Spectral mammography allows the health care provider or researcher to measure breast density, which actually refers to the amount of white area on a breast that, otherwise, appears black on a mammogram. The balance of white and black reflects the breast composition and relative amount of glandular tissue, connective tissue, and adipose tissue in the breast. Over the last 3 decades, studies have established that women with higher breast density have a higher risk of developing breast cancer than women with lower breast density, especially when other risk factors, such as a family history of breast cancer, are present.
“Although breast density is a useful tool for estimating breast cancer risk, it is difficult to accurately measure it,” Dr. Molloi explained in his presentation. “In traditional aerial measurements, one can measure the breast pixels on the actual mammogram to project an image of the compressed breast…this method ignores the 3-D character of a real breast, making all aerial measurements of mammograms look identical to each other.” He further explains that, in order to measure volumetric breast density, it is necessary to know the glandular and adipose tissue content in each pixel.

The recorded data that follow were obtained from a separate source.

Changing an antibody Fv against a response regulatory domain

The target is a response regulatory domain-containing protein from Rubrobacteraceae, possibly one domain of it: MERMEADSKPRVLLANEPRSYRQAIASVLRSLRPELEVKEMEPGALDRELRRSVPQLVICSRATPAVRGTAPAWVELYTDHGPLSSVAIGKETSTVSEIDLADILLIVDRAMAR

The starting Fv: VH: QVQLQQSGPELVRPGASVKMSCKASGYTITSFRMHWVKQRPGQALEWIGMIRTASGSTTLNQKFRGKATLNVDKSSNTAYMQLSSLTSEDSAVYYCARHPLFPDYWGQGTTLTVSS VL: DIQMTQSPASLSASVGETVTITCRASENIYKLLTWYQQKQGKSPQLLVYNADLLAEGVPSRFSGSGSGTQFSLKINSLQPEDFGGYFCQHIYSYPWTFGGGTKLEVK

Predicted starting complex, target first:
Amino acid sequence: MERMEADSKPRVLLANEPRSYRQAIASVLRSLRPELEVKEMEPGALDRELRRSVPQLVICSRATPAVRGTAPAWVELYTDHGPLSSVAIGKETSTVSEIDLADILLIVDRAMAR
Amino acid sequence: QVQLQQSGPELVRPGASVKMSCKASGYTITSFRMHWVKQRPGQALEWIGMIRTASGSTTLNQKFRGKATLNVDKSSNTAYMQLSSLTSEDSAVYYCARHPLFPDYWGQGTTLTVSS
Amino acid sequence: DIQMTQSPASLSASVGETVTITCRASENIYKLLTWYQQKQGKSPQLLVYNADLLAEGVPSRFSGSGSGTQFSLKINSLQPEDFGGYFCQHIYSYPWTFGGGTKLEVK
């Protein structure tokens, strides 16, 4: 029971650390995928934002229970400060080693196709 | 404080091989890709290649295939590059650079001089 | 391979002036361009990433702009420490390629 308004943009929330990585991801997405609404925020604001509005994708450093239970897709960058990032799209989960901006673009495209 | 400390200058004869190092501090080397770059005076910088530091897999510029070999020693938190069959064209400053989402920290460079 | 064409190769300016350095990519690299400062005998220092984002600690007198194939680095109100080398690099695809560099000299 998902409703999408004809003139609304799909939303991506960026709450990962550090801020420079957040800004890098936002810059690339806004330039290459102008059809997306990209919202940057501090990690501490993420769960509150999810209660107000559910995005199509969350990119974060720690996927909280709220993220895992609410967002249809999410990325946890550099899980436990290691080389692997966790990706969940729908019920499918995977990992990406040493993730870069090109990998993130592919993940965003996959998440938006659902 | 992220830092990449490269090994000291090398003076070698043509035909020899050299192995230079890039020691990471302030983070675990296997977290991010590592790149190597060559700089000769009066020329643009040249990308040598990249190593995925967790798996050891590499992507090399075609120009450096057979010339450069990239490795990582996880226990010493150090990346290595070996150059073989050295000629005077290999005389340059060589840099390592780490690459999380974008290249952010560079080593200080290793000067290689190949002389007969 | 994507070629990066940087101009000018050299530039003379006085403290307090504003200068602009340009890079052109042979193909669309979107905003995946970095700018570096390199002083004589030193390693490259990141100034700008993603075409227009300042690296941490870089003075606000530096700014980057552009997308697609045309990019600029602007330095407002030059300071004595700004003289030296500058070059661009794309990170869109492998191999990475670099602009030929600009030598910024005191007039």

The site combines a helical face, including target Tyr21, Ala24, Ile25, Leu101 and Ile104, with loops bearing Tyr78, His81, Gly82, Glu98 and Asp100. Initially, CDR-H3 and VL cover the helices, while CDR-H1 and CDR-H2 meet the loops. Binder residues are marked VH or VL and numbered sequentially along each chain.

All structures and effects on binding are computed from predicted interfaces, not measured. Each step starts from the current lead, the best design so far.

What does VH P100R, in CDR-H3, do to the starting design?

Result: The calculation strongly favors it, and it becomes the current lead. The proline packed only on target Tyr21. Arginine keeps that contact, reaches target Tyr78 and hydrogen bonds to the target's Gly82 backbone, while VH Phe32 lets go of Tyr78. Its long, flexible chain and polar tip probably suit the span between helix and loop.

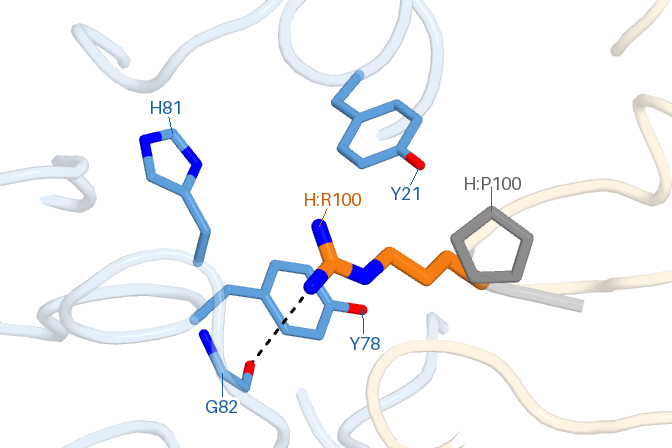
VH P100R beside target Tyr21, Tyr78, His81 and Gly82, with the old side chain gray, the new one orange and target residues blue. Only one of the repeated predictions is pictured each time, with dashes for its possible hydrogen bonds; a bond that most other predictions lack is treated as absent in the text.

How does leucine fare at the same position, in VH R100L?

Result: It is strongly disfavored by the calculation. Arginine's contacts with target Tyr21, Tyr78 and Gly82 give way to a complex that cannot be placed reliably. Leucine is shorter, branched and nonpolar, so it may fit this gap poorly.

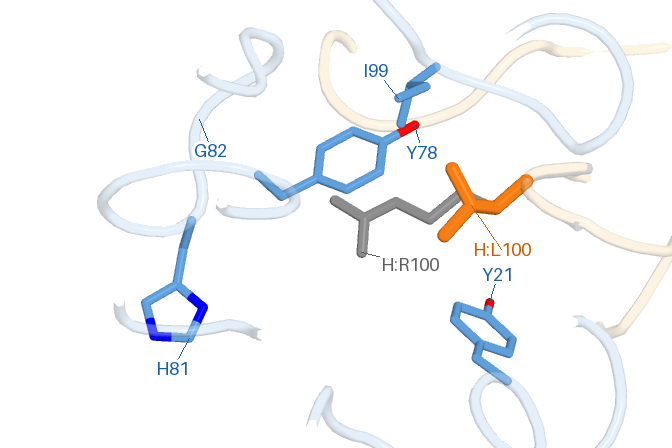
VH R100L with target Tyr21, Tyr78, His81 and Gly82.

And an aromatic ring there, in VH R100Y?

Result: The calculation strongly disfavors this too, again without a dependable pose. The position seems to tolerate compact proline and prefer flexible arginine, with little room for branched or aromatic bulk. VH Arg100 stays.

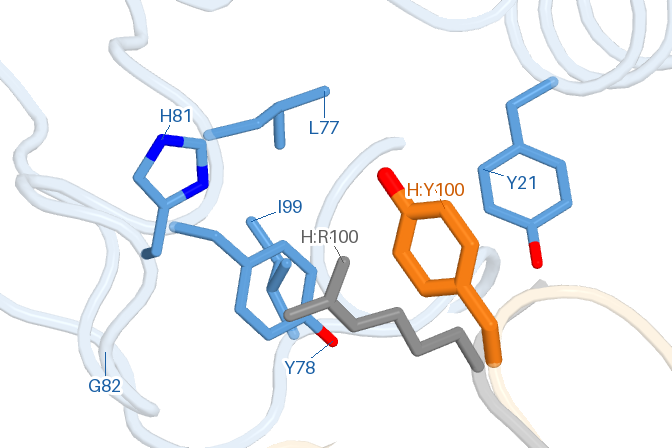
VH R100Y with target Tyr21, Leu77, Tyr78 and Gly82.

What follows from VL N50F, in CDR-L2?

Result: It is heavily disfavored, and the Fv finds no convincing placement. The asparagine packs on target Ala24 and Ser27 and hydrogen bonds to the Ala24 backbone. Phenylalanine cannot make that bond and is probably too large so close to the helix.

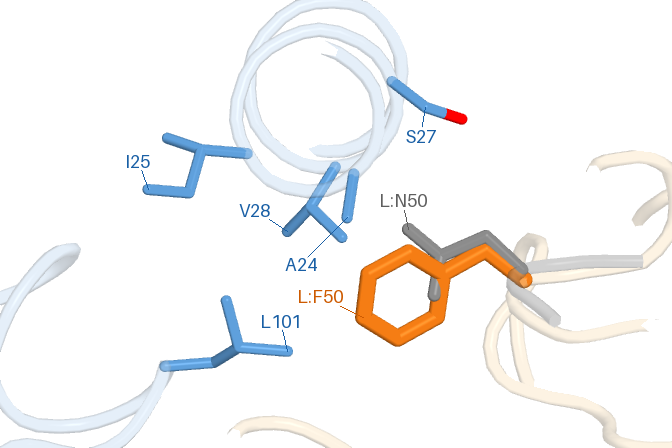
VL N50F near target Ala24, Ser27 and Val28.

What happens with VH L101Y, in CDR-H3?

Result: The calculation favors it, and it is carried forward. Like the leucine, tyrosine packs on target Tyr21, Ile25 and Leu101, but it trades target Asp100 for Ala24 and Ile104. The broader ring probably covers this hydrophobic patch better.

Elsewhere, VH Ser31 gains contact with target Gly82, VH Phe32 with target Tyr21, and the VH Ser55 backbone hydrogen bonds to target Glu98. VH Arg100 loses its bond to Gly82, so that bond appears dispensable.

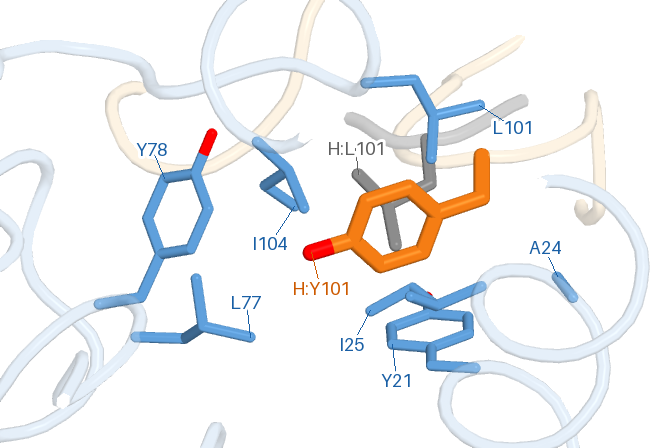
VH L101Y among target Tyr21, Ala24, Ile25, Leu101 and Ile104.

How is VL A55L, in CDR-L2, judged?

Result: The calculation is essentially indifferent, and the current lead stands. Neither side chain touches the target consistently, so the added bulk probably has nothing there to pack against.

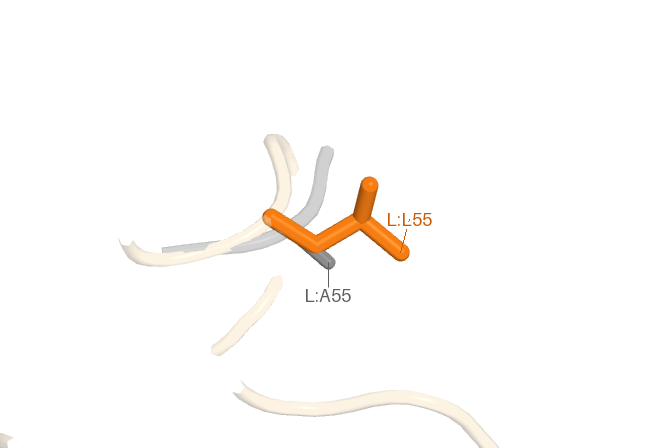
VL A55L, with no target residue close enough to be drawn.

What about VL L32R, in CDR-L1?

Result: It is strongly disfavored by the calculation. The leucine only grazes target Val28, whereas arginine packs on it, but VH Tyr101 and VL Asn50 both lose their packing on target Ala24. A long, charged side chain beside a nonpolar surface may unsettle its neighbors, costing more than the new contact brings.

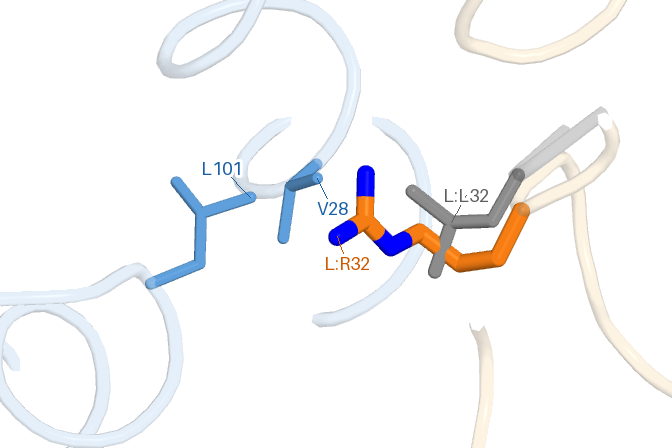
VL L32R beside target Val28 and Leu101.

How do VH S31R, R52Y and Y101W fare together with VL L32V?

This information is not possible to ascertain from a standard mammogram and, therefore, difficult to obtain in practice.
“Spectral mammography allows the image to be viewed at two different energy levels, instead of just one, helping quantify the density of a woman’s breasts and, in turn, her relative risk. The higher sensitivity of this technology can help to identify high risk breast cancer patients,” said Dr. Molloi in his presentation.
Molloi’s group at UC-Irvine has created a method that measures volumetric breast density in a spectral mammography system using low-dose radiography, thus allowing women to have more frequent mammograms. The group is now conducting pilot studies to evaluate the system in a clinical setting. This technique will be tested for user/radiologist bias, reliability as a statistical tool for estimating breast cancer risk, and more.
Dr. Molloi concluded: “Our quantitative spectral mammography method could become the standard of care for the women at high risk for developing cancer who could benefit from more frequent mammograms.”
Readers, how will spectral mammography impact the way you diagnose and monitor breast cancer in your own practice?